Narrator: This tiny picture shows how Salvador Dali made very skilled use of traditional artists materials, such as oil paint and resin - in this case on a smooth wooden panel. Tate conservator Patricia Smithen:
PS: "Dali thought he was a wonderful painter! He thought he was probably the best painter of his generation! And he wanted paintings that would survive the test of time - he really wanted the world to benefit! And in some sense he actually deserves his self-congratulations. He was a wonderful technician; beautifully applied paint, really gorgeous.
What he's done on this little painting is really typical of his work - and he did a whole series of these small panels. This one is on a mahogany panel which was machined very smooth and flat and then he applied the background paint. Essentially what he's doing is creating a setting to place his figures in. And what he wanted was a very very smooth finish - he said that you could not have a fine enough finish for these background surfaces, for the under-painting as he called it.
So once Dali's set the stage by creating this background, this lovely beach scene at Rosas, what he does then is he lays in the figures. And in this case we sort of have these four elements, and they're painted in different ways, almost. We've got the figure group of the three erotic ballerinas in the front left corner. The source image for these is probably a postcard, the postcard's been lost but Dali actually had a collection of postcards and there are very similar images throughout this collection. And in this case we think he's actually directly transferred the image from the postcard to the surface of the painting. When you look at the image under magnification you can actually see the under-drawing - it's very granular and you can see the outlines of these images. And they're very specific: not only does he do the outlines of the dancers, a lot of the detail in the skirts is all outlined, very specific and obviously directly from a source.

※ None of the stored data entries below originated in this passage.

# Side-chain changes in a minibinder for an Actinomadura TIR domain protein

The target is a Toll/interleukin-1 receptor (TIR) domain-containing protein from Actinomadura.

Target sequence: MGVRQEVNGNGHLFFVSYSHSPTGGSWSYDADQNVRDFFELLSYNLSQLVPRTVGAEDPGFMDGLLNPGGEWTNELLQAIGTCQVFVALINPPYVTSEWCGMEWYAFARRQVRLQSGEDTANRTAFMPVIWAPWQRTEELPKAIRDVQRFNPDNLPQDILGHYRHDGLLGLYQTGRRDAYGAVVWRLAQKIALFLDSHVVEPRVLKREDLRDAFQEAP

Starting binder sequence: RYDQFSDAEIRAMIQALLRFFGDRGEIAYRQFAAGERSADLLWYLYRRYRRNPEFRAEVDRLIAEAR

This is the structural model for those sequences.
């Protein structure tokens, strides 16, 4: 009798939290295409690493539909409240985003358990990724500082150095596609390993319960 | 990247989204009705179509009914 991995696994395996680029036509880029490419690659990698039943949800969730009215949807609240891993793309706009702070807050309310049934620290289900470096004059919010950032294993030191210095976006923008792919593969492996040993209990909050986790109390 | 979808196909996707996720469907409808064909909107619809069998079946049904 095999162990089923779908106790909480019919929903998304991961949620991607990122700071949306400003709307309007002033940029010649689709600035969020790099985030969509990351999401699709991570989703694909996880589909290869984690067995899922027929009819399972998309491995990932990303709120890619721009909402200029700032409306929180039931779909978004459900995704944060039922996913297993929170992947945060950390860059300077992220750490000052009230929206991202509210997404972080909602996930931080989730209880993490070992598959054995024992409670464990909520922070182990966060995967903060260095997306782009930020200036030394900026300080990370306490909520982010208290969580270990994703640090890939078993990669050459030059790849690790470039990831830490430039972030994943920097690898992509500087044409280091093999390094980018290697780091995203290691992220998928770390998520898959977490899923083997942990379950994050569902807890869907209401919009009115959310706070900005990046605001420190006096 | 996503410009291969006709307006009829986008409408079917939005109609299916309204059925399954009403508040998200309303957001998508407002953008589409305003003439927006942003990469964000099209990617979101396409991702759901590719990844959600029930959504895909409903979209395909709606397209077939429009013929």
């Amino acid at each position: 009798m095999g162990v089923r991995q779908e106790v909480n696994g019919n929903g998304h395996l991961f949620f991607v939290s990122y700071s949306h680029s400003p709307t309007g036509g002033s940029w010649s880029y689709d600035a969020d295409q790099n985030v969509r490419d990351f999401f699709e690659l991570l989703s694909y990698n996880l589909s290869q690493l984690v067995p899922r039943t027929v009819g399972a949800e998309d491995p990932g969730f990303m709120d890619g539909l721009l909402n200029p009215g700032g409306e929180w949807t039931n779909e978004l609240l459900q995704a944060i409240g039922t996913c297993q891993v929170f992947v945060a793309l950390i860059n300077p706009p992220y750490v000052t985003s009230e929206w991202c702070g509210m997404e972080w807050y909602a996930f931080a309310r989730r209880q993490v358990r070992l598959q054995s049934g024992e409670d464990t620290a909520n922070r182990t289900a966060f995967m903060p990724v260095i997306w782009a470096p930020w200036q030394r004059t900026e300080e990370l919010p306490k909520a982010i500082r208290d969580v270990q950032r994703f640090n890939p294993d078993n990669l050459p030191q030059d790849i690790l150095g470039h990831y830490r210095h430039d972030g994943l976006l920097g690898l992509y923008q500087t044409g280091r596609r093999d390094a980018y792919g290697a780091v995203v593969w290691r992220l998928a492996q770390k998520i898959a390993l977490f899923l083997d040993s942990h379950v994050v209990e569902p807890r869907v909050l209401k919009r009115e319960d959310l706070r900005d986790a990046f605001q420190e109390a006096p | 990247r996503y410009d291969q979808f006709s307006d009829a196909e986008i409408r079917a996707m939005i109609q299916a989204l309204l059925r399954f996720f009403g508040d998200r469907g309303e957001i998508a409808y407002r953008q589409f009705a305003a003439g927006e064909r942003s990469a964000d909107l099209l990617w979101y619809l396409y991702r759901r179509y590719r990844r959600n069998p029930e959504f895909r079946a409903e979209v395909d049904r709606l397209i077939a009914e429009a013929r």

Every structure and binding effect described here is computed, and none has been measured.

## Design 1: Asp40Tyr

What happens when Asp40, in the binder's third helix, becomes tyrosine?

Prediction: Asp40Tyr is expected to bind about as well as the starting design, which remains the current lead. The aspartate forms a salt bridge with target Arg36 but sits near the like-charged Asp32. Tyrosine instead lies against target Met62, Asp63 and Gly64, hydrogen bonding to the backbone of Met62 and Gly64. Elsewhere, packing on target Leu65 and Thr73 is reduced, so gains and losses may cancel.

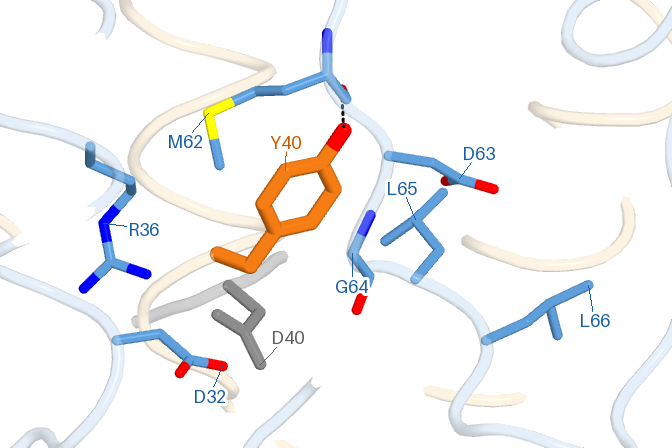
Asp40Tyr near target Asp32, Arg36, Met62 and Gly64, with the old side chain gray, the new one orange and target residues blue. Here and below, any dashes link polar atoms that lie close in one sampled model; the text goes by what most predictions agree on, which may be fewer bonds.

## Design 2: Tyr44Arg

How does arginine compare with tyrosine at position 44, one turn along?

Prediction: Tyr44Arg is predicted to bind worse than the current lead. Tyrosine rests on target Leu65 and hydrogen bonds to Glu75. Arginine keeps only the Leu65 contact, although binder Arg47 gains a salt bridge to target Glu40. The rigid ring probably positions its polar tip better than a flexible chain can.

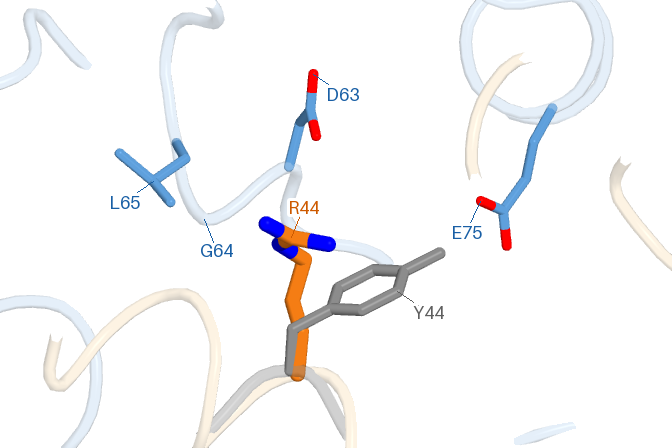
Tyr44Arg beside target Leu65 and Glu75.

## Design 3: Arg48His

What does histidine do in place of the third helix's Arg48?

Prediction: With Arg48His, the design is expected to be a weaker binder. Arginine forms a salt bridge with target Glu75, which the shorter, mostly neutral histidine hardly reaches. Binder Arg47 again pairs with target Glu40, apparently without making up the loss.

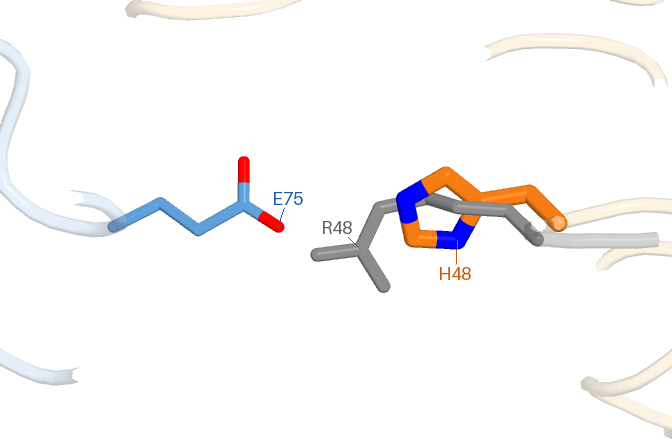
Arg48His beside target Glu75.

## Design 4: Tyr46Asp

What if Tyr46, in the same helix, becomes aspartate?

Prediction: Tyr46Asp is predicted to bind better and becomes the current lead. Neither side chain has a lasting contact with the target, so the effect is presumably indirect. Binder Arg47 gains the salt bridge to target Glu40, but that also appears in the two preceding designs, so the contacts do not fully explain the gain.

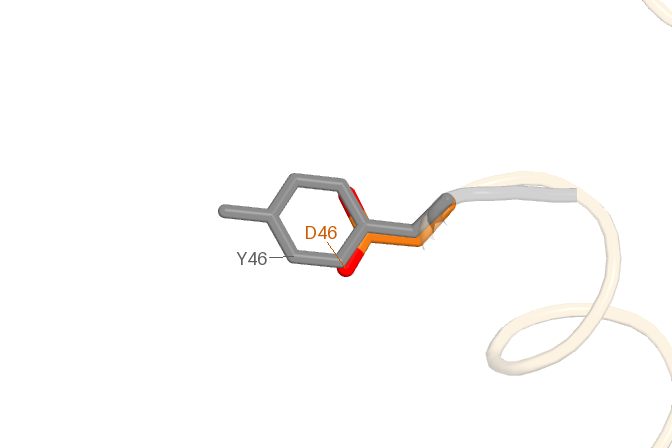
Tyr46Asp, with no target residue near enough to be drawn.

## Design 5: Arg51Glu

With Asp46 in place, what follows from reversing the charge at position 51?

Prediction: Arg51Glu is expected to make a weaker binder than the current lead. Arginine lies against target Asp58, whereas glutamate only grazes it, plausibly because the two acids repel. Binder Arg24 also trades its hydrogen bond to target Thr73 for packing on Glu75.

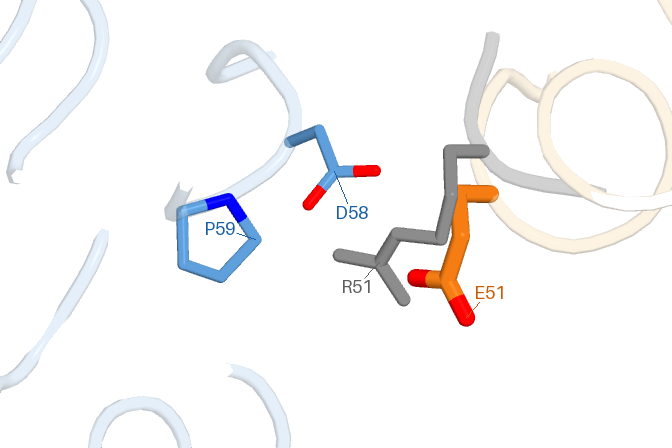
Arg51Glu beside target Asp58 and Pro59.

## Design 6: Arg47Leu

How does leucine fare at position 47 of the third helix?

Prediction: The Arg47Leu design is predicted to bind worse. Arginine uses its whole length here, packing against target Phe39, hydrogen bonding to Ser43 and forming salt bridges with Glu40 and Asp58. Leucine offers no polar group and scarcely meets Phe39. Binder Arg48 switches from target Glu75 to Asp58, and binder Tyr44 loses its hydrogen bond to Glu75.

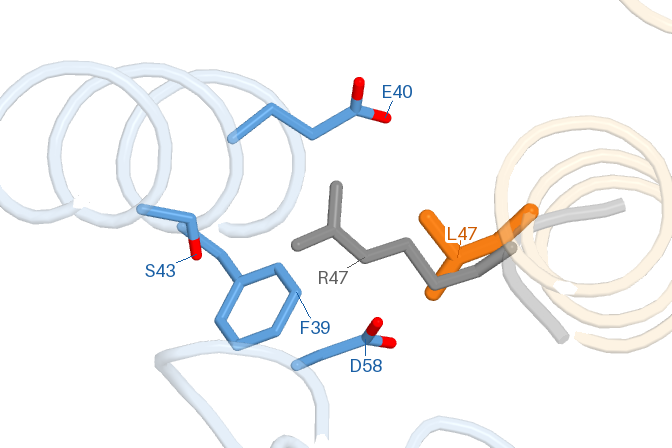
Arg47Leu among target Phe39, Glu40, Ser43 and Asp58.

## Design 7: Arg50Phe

This is in real contrast to what's happening with the other figures. There's this figure in the centre of the painting - which is supposed to be his cousin Carolinetta - and there's no under-drawing at all on this figure. For me I think the difference is because the dancers are from a direct source whereas the figure of his cousin is from his imagination. And what he's done is take a very very liquid paint with a very fine brush and laid the paint down directly on to the surface. And in this sense he is a wonderful painter. There is no margin of error when he lays down paint in this way and he's made no errors at all. There's not a single correction in any of the images on this painting. He knows exactly what he's going to do, he does it with great confidence, and he lays down this lovely liquid paint which just flows onto the surface and creates this figure.
One of the ways he's able to achieve this flow of paint is he uses a linseed oil paint that's mixed with a resin. Now resin is a material, a natural material that exudes from trees - and examples of it would be copal or mastic and dammar. Dali tended to use mainly mastic but he was also a huge fan of amber. This painting is in such perfect condition that we're unable to take any samples to confirm exactly what he used in this painting but I suspect it is an amber resin that he's used to mix in with his paint to create this very smooth-flowing material that could just be laid down with the wisp of a brush hair."